__WHAT YOU HAVE TO DO__
Look through the records and copy each line with the string "nanobody" in it.

(MATERIAL SUPPLIED begins)

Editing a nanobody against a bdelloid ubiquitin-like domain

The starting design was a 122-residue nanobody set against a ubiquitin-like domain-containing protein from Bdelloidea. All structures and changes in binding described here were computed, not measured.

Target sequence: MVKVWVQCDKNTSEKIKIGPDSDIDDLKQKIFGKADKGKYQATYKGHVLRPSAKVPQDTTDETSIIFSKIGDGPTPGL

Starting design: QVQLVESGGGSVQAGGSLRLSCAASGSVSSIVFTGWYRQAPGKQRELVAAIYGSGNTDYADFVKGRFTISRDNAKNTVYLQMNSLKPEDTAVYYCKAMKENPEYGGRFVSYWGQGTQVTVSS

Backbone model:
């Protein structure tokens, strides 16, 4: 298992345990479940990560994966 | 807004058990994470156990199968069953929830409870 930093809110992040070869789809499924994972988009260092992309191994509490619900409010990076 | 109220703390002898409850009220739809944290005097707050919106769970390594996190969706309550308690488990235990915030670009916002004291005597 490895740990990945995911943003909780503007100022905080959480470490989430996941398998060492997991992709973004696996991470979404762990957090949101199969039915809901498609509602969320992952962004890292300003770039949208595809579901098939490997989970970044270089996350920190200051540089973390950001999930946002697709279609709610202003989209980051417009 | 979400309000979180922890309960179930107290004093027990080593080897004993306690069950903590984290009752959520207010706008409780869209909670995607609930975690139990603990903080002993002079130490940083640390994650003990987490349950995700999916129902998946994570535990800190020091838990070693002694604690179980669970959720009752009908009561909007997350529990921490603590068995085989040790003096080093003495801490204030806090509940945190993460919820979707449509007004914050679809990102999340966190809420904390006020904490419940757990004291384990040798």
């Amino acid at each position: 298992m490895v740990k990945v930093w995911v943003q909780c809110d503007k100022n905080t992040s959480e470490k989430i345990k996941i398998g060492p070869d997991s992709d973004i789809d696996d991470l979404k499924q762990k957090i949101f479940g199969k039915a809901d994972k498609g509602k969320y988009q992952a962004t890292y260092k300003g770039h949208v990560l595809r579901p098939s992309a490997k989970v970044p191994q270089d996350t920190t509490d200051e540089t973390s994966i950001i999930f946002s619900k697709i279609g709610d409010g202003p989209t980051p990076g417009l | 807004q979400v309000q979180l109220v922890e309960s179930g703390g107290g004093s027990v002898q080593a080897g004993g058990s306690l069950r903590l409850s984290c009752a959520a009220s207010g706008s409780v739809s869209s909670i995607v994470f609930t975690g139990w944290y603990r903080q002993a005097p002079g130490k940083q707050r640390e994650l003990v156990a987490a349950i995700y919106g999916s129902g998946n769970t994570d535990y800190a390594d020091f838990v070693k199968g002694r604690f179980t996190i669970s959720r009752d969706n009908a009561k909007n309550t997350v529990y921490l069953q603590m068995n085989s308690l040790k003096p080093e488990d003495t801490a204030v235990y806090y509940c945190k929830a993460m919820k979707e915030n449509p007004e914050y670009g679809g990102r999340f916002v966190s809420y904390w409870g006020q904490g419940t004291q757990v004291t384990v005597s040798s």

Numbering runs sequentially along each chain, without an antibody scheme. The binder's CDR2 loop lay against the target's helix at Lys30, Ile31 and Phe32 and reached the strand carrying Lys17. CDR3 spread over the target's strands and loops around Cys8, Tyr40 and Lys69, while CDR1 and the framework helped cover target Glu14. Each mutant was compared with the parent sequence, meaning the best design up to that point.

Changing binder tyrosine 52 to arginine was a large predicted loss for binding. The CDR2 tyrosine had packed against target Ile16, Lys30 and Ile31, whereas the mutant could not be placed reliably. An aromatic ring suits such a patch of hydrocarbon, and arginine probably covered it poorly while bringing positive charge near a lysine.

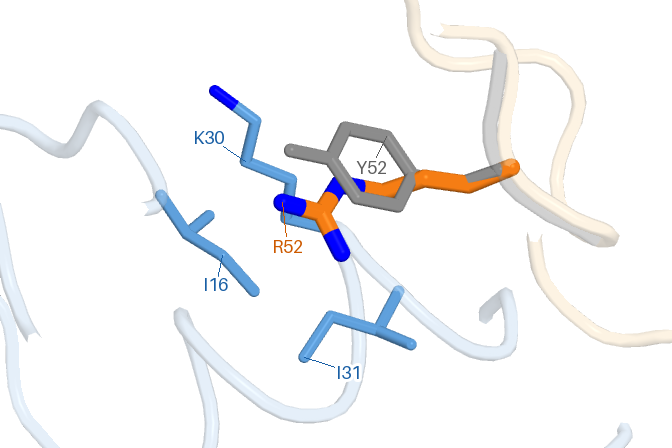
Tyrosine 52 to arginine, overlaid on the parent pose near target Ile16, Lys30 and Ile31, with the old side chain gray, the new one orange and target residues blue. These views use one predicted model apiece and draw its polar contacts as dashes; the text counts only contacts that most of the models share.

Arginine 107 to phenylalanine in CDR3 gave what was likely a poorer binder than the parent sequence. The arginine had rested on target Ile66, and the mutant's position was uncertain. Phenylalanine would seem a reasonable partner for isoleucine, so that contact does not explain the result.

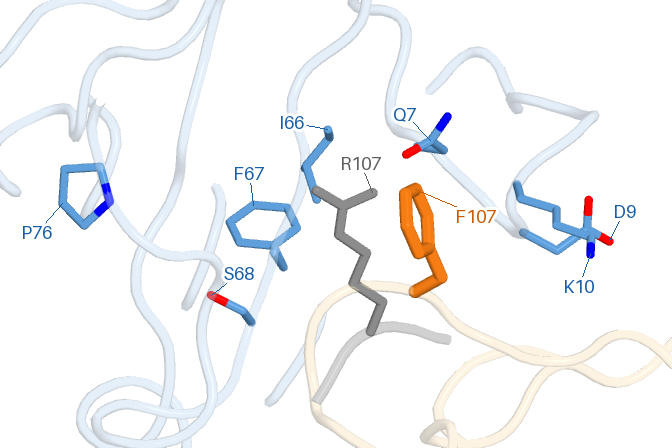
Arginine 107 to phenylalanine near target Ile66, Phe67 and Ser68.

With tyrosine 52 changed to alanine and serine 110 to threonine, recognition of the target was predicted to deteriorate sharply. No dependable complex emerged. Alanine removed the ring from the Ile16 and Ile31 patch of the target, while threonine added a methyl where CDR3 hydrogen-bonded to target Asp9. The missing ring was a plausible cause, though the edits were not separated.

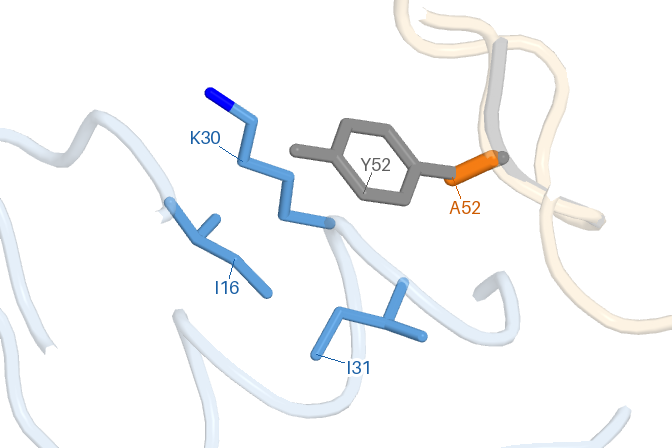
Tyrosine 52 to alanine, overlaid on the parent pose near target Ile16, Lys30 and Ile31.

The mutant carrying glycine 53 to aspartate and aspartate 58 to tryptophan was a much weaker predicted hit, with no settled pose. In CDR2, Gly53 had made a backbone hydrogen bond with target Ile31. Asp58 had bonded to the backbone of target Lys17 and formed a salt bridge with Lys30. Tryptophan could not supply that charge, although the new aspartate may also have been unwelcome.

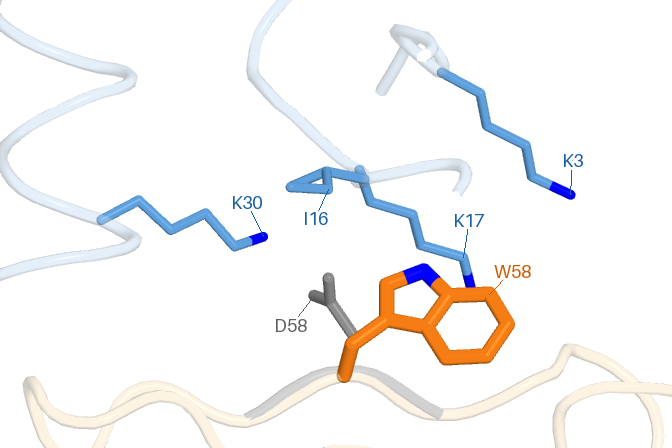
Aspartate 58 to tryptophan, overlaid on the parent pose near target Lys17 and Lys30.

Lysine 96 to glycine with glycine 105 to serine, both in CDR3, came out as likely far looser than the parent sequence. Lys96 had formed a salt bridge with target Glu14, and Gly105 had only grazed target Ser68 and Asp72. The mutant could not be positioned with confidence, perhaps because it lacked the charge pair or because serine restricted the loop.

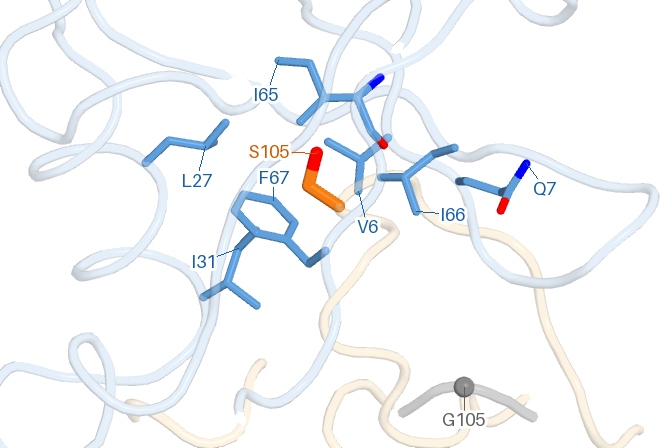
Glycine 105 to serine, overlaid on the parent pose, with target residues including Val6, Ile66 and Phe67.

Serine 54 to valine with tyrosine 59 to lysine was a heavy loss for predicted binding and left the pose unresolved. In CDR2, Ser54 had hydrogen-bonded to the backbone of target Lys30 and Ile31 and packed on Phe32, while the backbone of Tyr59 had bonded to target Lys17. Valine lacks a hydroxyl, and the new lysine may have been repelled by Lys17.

(MATERIAL SUPPLIED ends)

__TASK RESULT__
Editing a nanobody against a bdelloid ubiquitin-like domain
The starting design was a 122-residue nanobody set against a ubiquitin-like domain-containing protein from Bdelloidea. All structures and changes in binding described here were computed, not measured.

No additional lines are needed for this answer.